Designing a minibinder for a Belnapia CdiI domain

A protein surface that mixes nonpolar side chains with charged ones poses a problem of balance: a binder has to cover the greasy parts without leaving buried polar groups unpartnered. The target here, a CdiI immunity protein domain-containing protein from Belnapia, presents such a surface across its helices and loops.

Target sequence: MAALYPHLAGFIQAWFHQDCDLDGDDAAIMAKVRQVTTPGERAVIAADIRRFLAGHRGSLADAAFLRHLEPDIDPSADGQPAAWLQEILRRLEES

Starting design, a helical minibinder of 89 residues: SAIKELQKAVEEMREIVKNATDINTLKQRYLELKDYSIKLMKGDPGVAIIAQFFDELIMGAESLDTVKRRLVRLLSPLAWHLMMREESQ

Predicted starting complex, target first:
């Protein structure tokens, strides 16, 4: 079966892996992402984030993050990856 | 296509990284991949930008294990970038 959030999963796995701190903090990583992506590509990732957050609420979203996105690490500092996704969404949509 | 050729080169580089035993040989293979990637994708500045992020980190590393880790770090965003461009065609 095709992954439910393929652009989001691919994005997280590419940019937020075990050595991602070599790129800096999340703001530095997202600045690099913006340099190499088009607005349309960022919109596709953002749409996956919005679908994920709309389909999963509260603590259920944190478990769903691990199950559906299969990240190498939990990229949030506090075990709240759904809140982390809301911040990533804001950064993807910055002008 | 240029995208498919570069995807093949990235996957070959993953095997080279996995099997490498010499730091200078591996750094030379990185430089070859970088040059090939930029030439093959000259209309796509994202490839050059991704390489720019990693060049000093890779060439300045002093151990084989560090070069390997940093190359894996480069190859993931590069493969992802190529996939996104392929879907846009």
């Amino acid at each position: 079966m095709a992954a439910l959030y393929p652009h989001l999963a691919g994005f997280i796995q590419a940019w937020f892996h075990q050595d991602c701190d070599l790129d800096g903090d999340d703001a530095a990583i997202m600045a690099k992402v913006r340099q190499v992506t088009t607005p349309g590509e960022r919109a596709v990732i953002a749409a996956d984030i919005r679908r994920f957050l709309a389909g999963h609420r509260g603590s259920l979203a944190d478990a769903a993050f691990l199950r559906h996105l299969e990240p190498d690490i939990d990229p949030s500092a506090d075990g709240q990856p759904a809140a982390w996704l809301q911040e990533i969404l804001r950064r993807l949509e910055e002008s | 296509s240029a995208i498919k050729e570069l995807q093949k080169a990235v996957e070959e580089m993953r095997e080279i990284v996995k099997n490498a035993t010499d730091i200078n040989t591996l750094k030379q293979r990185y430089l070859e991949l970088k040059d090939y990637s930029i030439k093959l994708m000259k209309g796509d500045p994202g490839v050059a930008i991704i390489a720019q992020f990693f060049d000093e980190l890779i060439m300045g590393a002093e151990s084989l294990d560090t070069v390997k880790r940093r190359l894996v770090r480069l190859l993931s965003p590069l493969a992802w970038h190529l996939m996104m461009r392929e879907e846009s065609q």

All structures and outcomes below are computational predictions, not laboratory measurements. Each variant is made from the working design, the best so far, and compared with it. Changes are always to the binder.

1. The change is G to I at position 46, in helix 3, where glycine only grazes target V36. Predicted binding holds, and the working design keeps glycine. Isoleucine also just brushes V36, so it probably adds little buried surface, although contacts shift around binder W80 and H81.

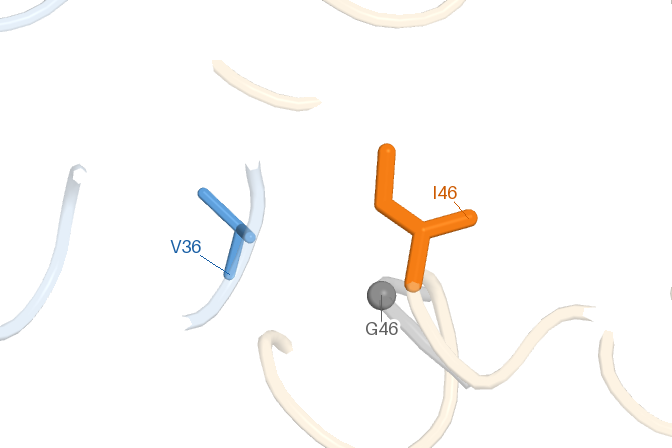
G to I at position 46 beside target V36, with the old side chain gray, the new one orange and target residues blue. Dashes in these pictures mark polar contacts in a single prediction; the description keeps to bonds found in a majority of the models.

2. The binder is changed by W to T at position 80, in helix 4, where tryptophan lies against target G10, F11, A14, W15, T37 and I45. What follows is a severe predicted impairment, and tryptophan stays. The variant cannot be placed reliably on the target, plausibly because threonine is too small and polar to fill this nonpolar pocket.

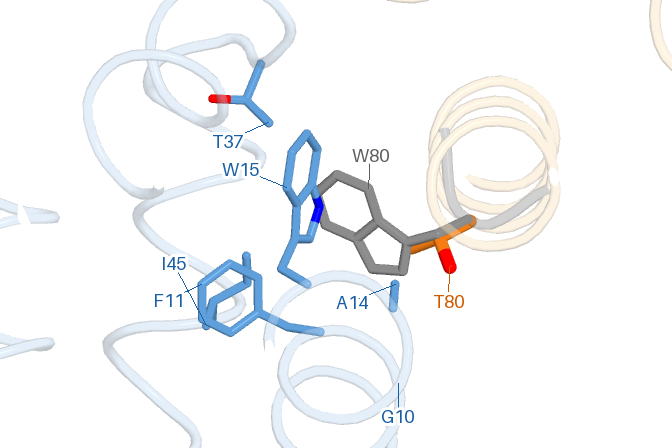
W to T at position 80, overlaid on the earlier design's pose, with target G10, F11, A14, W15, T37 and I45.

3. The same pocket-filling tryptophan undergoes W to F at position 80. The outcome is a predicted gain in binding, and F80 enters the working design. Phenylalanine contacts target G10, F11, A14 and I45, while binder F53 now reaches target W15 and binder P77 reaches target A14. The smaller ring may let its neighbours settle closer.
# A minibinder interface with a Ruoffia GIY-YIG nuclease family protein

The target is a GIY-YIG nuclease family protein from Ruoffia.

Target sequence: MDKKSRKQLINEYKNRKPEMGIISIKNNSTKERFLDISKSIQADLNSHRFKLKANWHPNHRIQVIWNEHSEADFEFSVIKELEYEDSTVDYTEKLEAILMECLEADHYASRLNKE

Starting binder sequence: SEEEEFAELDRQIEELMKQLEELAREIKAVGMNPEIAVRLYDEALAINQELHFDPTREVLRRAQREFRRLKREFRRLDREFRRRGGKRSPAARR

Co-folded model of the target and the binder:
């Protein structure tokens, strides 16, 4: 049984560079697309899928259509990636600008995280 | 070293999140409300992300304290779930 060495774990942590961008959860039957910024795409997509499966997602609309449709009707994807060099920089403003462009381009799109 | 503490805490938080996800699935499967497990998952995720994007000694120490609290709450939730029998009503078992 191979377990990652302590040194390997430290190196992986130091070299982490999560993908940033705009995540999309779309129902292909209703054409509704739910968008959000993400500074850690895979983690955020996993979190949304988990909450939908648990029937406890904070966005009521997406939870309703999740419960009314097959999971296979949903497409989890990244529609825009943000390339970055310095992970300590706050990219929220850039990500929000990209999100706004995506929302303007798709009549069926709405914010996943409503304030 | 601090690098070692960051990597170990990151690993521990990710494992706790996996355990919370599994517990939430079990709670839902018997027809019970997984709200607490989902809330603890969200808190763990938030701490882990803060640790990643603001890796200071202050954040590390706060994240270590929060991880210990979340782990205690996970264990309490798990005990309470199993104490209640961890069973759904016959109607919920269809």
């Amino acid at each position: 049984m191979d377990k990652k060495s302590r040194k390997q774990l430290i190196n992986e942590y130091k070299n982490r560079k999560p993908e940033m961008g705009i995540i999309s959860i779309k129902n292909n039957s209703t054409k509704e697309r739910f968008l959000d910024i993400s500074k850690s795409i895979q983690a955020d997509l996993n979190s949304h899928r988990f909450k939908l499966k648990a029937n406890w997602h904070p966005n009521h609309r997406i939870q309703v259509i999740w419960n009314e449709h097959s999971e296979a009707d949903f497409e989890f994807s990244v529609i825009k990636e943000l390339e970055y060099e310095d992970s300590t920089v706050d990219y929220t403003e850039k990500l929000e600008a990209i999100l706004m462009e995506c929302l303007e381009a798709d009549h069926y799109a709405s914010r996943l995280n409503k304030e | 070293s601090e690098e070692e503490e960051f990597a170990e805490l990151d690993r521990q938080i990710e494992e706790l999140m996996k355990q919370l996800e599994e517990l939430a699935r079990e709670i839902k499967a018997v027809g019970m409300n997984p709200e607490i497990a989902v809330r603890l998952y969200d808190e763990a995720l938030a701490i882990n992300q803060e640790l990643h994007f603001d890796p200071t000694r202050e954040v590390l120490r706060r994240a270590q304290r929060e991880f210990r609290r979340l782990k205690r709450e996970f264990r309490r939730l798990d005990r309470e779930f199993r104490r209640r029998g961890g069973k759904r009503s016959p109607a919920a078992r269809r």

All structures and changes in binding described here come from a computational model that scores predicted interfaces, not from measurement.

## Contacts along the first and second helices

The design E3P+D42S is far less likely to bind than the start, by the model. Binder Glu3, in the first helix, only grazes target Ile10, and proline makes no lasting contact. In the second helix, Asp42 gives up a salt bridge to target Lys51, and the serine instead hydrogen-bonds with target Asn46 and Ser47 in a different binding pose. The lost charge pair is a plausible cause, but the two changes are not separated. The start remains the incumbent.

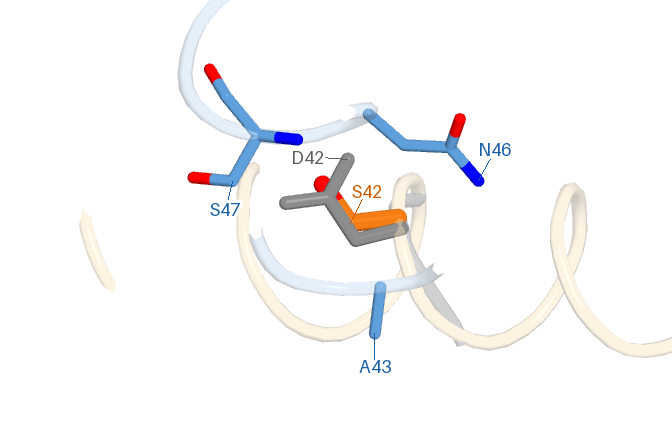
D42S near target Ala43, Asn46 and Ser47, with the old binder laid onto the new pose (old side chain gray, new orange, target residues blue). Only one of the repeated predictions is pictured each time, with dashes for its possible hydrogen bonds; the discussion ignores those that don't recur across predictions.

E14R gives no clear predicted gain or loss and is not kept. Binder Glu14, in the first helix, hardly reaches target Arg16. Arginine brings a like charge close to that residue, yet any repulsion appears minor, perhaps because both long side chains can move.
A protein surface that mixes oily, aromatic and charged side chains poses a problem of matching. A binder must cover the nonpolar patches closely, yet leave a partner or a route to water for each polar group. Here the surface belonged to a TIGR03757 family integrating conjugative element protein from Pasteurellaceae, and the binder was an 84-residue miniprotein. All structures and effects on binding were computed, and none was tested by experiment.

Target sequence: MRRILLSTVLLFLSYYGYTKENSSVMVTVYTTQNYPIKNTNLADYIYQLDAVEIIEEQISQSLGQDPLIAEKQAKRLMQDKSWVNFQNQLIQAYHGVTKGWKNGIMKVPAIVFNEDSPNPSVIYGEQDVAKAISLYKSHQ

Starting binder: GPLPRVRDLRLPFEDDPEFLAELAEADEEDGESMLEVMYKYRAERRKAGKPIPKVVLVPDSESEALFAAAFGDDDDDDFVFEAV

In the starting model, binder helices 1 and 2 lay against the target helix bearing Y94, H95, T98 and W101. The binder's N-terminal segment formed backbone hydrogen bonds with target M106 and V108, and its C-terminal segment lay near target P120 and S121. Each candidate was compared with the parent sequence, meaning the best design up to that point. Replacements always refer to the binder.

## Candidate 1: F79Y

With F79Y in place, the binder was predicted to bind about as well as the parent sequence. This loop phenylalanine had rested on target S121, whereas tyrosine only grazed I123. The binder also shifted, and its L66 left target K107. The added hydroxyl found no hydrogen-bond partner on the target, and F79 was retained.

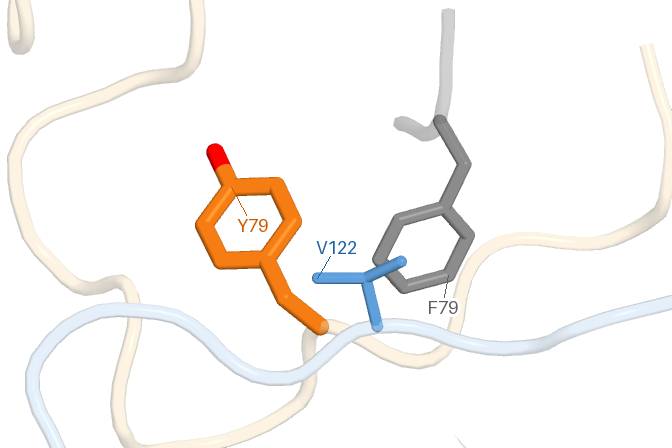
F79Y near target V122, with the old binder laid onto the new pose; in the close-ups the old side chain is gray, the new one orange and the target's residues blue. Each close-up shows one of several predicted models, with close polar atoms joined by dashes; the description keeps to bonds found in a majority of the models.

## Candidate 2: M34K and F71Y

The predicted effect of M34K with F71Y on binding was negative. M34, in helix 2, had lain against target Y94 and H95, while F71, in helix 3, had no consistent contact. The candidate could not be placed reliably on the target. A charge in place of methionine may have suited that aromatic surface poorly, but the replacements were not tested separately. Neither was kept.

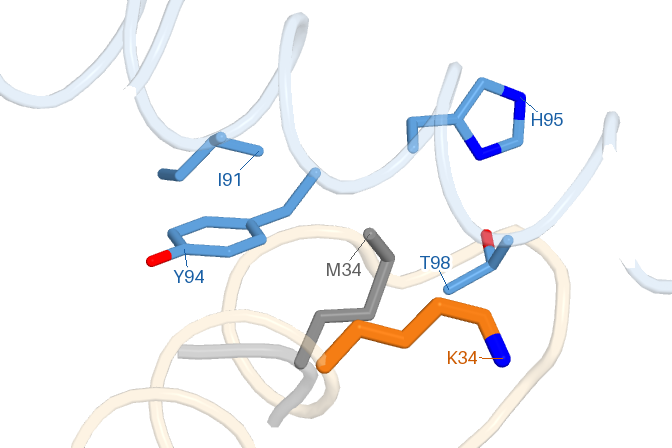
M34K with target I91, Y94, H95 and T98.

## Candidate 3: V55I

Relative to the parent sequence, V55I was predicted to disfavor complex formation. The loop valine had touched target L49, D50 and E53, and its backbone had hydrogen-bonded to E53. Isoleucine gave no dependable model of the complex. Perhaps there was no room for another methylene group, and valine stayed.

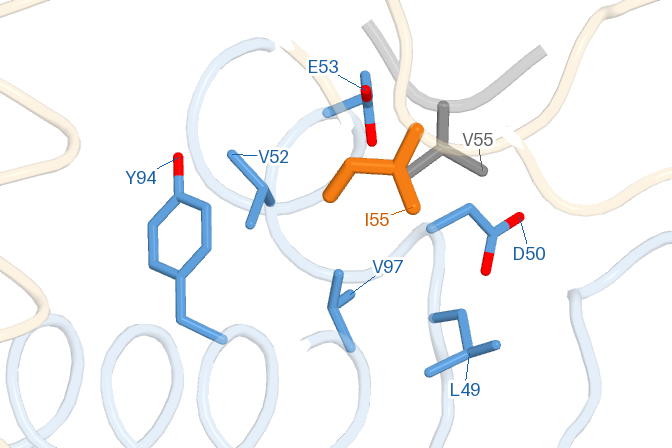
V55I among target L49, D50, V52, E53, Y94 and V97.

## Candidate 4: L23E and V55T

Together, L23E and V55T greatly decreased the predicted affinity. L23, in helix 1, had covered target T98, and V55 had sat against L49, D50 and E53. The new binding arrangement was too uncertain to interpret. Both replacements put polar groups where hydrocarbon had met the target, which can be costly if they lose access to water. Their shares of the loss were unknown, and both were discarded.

☆ ☆ ☆ ☆

▶ [WORK REQUEST]: Write out, unaltered, the lines from the opening of the listing through the line that includes "A protein surface that mixes nonpolar".

▶ [FINISHED TASK]:
Designing a minibinder for a Belnapia CdiI domain

A protein surface that mixes nonpolar side chains with charged ones poses a problem of balance: a binder has to cover the greasy parts without leaving buried polar groups unpartnered. The target here, a CdiI immunity protein domain-containing protein from Belnapia, presents such a surface across its helices and loops.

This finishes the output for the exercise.